■ Exercise material ■
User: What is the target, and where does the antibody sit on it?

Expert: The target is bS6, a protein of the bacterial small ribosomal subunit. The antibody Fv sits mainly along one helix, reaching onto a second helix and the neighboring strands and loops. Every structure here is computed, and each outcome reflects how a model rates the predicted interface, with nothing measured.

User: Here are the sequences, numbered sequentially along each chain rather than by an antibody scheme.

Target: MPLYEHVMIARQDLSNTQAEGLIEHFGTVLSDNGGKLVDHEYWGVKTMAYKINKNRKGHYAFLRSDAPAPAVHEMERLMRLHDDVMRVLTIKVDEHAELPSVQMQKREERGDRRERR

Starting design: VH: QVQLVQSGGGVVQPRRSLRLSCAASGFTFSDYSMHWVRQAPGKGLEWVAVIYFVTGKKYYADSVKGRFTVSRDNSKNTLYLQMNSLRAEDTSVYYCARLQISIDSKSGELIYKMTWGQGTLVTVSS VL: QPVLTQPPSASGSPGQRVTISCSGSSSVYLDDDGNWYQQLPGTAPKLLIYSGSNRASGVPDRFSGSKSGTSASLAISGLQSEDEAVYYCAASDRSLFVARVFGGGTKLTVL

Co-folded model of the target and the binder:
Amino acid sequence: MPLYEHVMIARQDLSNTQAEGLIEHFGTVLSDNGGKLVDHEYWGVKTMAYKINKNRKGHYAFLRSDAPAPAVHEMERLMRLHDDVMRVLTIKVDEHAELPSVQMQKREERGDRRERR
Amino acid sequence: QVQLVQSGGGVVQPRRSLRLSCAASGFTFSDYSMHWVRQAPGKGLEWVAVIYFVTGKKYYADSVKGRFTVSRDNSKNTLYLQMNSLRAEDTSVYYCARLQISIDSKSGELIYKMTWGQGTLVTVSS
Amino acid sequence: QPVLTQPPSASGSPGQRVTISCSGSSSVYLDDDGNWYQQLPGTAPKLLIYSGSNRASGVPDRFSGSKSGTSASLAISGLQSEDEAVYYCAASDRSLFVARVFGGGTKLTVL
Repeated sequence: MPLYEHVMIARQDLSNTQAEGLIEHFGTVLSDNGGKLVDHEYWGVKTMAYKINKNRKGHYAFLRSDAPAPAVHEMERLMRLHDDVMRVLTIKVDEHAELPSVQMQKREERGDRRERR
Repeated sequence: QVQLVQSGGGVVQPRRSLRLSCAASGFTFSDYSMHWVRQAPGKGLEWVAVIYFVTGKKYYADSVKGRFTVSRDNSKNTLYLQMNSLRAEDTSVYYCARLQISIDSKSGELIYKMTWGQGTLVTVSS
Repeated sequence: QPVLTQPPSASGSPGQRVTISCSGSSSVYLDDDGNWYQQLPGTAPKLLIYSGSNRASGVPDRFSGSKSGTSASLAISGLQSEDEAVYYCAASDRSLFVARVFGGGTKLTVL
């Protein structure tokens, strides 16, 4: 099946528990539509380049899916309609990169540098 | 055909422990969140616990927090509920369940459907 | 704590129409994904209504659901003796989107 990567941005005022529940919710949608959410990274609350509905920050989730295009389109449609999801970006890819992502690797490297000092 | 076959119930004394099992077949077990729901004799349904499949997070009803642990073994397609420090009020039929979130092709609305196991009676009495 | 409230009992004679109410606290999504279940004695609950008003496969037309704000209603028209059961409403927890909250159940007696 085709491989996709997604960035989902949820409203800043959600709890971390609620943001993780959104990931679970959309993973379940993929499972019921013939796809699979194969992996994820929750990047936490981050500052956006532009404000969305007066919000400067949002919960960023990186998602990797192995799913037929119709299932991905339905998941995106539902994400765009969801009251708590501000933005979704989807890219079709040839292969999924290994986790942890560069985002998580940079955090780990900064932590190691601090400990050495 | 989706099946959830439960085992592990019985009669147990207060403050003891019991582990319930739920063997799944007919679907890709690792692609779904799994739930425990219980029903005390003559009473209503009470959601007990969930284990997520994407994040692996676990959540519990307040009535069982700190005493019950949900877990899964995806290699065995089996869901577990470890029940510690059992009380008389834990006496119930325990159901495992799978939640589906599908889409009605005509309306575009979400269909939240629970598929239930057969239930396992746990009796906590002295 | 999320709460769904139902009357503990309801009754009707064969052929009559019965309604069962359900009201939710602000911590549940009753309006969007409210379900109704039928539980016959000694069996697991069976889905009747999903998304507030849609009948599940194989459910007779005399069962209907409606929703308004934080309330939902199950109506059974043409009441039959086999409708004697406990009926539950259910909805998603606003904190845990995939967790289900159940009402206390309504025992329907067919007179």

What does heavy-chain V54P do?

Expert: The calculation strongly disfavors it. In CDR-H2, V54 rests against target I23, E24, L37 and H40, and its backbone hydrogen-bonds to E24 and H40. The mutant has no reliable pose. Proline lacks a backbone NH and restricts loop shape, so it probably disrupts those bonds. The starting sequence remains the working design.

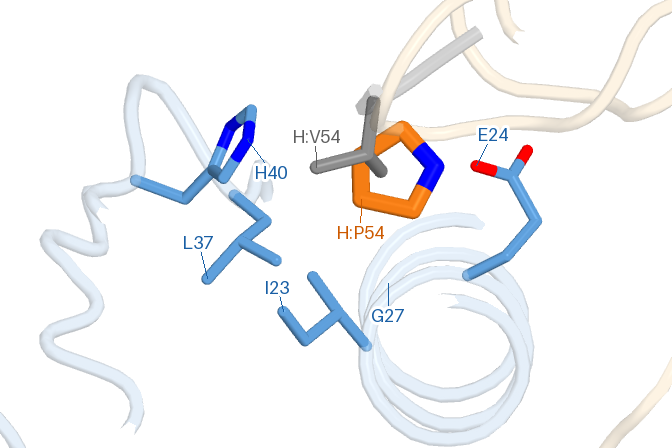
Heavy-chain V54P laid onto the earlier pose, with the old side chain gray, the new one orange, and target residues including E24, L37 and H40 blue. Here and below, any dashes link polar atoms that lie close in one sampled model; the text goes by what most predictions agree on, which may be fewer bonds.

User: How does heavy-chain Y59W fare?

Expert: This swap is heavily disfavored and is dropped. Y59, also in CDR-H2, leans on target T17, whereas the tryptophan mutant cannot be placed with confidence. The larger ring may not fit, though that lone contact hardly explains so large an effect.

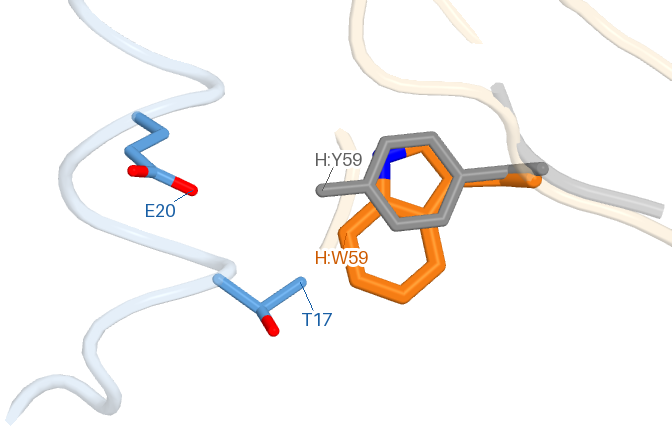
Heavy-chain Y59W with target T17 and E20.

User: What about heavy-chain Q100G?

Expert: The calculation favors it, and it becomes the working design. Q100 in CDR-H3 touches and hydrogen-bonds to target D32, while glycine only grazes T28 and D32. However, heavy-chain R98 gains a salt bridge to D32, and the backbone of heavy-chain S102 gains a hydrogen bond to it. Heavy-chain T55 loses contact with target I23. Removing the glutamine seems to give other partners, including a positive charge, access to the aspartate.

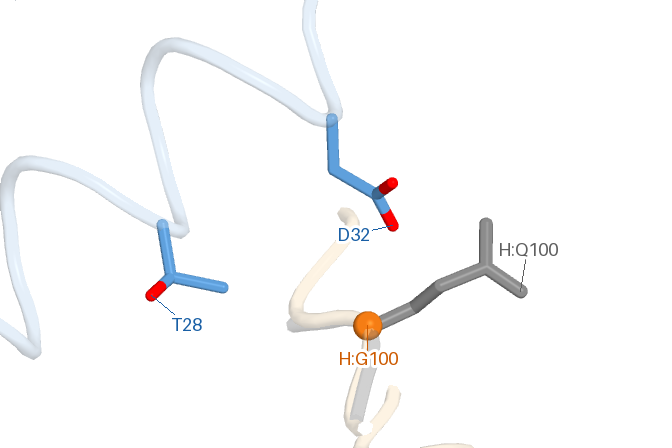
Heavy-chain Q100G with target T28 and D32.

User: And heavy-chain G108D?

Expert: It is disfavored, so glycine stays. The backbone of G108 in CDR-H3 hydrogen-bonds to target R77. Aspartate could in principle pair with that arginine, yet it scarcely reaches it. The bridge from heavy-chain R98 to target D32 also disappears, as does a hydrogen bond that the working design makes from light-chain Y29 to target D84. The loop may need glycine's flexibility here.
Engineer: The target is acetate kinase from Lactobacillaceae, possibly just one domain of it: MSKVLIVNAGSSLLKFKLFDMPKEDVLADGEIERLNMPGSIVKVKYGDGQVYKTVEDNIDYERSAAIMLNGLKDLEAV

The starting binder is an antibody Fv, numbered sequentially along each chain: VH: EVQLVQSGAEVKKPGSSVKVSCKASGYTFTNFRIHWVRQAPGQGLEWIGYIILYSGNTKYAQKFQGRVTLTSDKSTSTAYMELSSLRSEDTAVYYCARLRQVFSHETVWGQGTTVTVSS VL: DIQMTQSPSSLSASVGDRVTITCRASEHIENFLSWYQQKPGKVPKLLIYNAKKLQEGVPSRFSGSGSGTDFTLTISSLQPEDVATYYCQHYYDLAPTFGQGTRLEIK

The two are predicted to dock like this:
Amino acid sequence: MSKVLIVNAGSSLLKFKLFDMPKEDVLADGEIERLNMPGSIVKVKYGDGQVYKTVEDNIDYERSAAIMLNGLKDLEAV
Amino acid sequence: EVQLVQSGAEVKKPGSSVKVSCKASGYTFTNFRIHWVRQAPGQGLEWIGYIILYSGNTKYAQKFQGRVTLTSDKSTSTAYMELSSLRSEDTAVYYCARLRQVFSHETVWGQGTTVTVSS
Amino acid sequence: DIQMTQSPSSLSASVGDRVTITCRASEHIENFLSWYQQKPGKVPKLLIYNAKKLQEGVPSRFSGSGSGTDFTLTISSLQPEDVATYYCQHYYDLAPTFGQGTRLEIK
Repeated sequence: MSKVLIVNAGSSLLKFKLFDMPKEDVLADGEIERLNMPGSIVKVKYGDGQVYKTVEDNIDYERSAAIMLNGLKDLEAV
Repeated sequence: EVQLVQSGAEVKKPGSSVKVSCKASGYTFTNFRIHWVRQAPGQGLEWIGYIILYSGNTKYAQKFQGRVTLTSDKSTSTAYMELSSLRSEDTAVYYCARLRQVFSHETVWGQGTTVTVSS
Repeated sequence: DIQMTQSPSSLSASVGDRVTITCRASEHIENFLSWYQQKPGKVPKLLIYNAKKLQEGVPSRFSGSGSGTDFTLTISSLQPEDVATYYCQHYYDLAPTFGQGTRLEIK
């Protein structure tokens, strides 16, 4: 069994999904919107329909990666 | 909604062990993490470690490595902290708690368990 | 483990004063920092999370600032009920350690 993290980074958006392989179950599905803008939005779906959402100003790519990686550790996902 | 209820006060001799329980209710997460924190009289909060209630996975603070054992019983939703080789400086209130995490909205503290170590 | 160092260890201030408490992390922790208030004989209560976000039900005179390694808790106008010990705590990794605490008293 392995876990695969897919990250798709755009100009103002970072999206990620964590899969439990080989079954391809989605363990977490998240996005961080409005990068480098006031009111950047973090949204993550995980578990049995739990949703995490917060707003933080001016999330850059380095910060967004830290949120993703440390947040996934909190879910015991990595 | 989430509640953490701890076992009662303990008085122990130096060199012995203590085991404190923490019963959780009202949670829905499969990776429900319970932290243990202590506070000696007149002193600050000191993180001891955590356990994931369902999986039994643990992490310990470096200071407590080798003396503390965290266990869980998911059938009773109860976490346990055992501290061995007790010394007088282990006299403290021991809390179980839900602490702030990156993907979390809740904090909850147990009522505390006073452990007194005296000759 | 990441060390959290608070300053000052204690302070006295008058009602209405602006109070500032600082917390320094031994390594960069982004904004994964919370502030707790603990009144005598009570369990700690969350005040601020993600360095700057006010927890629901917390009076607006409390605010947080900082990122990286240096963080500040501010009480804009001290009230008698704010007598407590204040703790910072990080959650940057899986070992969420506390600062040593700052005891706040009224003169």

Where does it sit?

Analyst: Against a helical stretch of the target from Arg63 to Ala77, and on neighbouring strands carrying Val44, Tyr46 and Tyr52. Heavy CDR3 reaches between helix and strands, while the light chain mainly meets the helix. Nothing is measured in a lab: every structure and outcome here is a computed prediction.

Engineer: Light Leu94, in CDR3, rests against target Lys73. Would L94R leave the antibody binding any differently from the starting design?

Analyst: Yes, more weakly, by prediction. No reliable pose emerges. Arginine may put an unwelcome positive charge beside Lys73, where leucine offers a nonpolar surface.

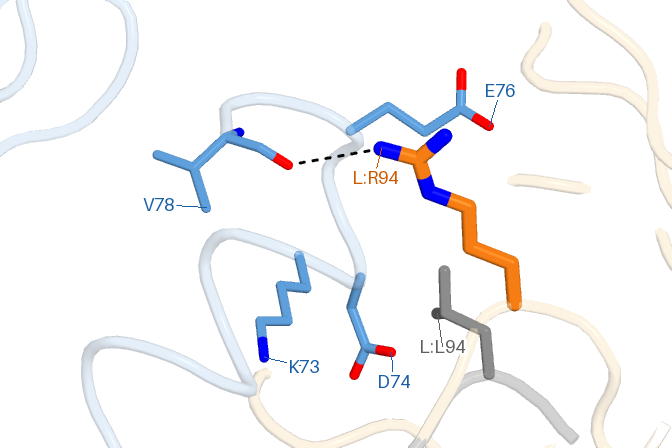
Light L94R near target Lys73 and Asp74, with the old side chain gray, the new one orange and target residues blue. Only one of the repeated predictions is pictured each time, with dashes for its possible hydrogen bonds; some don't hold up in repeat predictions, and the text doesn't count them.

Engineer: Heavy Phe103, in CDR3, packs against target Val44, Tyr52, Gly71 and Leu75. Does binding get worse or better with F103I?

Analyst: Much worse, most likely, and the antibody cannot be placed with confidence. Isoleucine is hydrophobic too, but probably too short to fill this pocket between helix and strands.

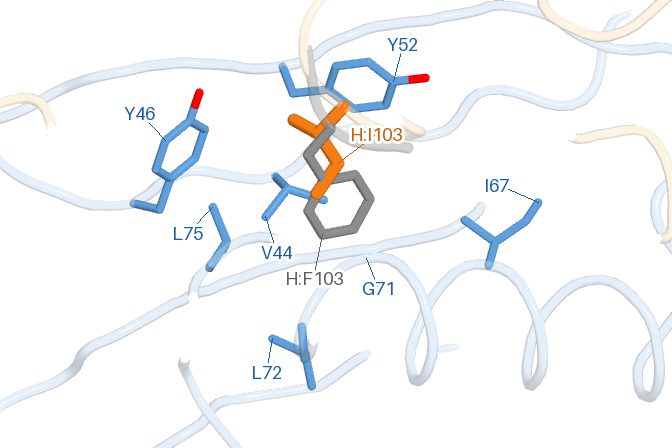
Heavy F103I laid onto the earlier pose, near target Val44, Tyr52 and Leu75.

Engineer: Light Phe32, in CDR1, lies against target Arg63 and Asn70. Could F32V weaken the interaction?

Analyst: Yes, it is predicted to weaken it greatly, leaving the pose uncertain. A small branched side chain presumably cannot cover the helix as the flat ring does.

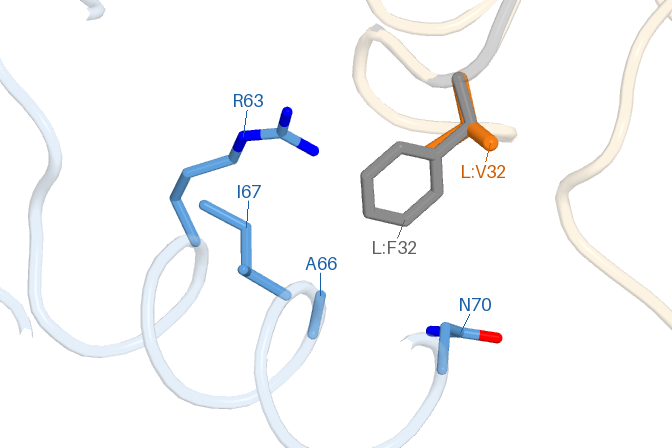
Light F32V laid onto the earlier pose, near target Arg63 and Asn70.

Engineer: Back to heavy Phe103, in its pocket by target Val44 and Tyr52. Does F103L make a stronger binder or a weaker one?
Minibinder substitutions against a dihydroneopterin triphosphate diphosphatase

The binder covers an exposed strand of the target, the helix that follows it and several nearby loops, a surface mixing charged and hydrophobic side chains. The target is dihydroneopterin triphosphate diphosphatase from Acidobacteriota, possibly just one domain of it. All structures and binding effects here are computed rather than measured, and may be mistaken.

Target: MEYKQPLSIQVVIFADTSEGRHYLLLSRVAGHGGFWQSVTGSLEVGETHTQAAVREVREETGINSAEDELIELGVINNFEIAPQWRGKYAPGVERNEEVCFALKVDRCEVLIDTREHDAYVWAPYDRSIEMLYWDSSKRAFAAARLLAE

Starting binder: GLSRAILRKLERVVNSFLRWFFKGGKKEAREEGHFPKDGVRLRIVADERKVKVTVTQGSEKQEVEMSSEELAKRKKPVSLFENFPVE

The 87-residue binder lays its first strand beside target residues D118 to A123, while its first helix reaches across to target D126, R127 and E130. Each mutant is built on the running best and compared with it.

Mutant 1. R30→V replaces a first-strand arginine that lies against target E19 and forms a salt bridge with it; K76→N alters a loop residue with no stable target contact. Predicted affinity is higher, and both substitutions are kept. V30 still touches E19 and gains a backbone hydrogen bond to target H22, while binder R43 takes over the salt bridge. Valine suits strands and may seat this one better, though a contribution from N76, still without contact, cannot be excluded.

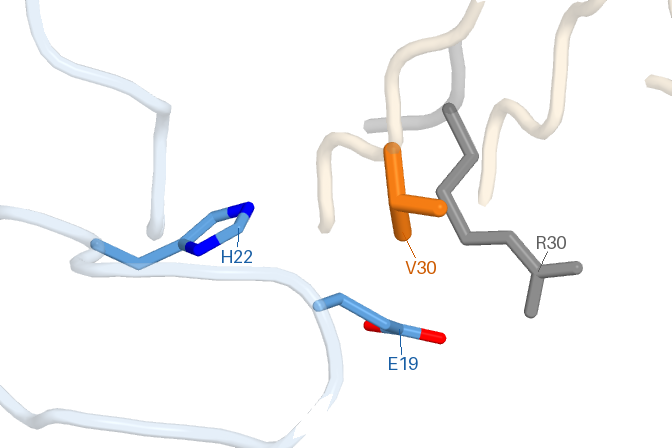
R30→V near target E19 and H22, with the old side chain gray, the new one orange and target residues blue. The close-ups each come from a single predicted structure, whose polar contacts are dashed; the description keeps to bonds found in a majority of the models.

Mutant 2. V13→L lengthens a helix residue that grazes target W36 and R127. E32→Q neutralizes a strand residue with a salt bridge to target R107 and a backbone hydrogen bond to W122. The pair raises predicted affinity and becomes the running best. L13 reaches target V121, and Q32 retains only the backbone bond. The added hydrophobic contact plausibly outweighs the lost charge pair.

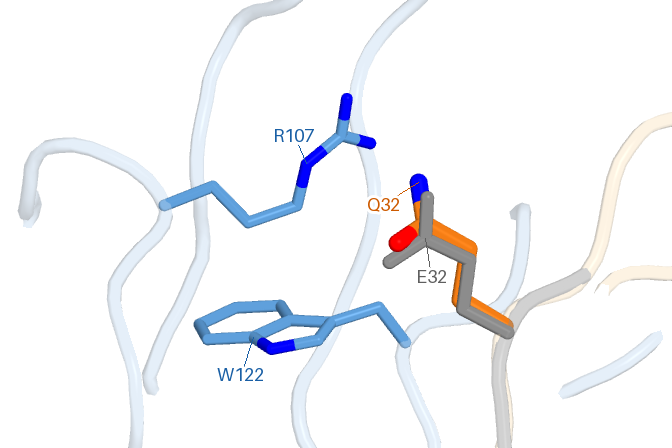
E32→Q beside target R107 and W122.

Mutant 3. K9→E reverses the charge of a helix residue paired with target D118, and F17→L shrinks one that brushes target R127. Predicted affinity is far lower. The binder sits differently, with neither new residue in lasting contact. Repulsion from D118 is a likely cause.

■ Work request ■
Return all lines from the material that contain "worse".

■ Answer to the exercise ■
Engineer: Heavy Phe103, in CDR3, packs against target Val44, Tyr52, Gly71 and Leu75. Does binding get worse or better with F103I?
Analyst: Much worse, most likely, and the antibody cannot be placed with confidence. Isoleucine is hydrophobic too, but probably too short to fill this pocket between helix and strands.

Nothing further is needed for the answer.